The Royal Navy's deep-water ocean survey vessel HMS Scott has returned to sea and is ready to deploy following a maintenance and training period.
The Plymouth-based survey ship is designed to map the ocean floor and gather information on the data-sparse waters of the world’s oceans.
She will return to this tasking in the next week after conducting tests of her systems off the south west coast following her departure from Devonport Naval Base.
Fitted with a suite of advanced sensors, HMS Scott can survey 150 square kilometres of ocean floor every hour, simultaneously gathering navigational, gravity and bathymetric data.

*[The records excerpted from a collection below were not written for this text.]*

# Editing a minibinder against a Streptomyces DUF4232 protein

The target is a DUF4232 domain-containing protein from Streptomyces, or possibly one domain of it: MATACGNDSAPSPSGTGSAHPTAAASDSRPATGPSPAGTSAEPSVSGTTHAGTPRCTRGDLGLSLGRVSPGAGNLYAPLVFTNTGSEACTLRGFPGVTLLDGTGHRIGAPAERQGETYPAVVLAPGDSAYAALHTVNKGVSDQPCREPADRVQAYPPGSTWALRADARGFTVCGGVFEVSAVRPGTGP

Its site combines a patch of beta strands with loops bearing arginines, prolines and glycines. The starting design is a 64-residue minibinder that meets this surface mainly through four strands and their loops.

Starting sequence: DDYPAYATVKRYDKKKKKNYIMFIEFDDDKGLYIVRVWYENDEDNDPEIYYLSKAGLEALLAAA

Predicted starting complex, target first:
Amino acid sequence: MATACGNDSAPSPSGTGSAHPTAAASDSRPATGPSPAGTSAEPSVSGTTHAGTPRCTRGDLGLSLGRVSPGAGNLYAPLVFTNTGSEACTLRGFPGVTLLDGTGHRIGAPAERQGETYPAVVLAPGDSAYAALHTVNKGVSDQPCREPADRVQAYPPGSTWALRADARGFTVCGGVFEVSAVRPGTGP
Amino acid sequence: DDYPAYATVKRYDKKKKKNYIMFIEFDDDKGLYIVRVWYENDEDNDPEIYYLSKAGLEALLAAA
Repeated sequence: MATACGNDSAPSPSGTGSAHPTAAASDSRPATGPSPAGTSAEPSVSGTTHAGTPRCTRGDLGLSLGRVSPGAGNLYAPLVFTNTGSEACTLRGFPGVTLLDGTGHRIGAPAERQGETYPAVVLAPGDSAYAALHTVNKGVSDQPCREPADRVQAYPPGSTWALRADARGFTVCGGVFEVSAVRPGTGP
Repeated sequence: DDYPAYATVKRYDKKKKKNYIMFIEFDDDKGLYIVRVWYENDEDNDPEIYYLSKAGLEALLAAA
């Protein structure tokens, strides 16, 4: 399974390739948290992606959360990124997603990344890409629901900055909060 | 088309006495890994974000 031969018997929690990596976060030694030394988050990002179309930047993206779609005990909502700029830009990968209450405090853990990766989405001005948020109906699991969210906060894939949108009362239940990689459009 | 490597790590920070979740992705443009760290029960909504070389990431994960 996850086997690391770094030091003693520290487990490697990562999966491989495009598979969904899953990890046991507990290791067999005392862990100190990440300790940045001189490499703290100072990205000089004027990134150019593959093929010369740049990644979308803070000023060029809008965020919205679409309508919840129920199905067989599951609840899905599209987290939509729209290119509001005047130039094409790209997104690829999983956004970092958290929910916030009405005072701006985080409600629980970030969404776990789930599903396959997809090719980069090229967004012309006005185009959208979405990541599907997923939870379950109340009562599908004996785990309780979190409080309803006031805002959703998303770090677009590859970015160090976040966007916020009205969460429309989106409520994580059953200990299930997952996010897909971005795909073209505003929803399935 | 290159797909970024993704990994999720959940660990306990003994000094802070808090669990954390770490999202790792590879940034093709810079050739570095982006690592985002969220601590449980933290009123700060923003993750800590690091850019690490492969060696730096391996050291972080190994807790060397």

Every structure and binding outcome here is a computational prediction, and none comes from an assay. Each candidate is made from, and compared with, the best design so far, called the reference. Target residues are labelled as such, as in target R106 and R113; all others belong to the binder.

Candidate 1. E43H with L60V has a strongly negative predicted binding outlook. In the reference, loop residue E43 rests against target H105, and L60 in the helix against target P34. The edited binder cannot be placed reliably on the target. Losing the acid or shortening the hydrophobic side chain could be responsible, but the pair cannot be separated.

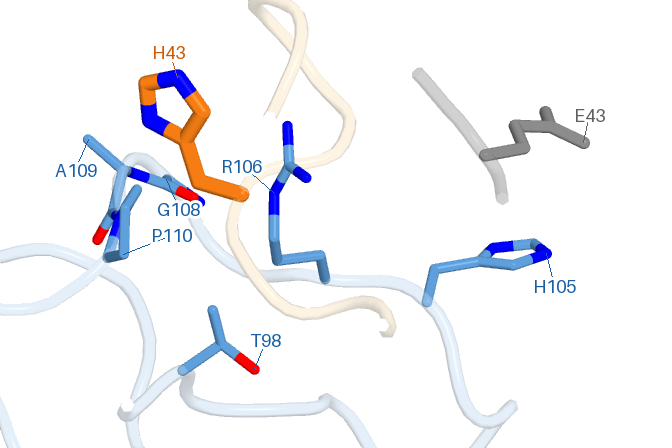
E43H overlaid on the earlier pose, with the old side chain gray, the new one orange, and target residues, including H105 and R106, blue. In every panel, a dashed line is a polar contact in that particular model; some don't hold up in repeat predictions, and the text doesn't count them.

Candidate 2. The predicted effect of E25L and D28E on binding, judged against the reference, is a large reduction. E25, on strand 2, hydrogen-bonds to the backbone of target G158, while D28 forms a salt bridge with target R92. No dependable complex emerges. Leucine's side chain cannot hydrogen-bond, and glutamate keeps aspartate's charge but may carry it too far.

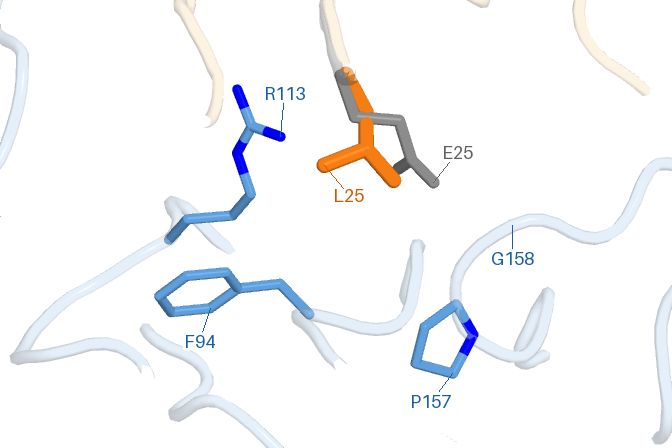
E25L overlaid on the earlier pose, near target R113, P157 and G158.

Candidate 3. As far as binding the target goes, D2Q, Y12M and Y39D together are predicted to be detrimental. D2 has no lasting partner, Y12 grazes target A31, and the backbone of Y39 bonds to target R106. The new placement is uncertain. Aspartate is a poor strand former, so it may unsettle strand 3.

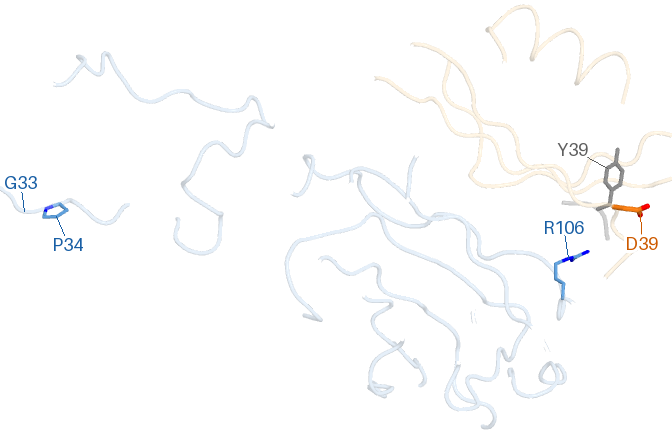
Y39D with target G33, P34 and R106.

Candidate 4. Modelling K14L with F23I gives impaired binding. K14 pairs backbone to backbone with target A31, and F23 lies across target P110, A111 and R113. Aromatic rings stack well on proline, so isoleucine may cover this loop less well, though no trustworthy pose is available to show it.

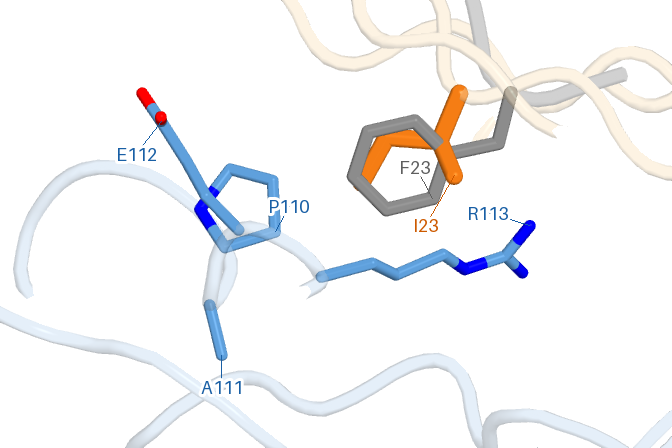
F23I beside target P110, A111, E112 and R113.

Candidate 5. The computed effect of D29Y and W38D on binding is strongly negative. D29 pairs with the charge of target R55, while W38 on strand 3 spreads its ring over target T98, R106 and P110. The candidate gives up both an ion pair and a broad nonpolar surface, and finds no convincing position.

HMS Scott has been at her home port of Devonport since returning earlier this year from the Antarctic for a maintenance period.
Her crew have been honing their skills through extensive training, from sharpening vital seamanship skills, including working on the bridge team simulator and taking part in damage-control exercises, to developing further their specialised survey skills through practical training ashore, including support from the United Kingdom Hydrographic Office.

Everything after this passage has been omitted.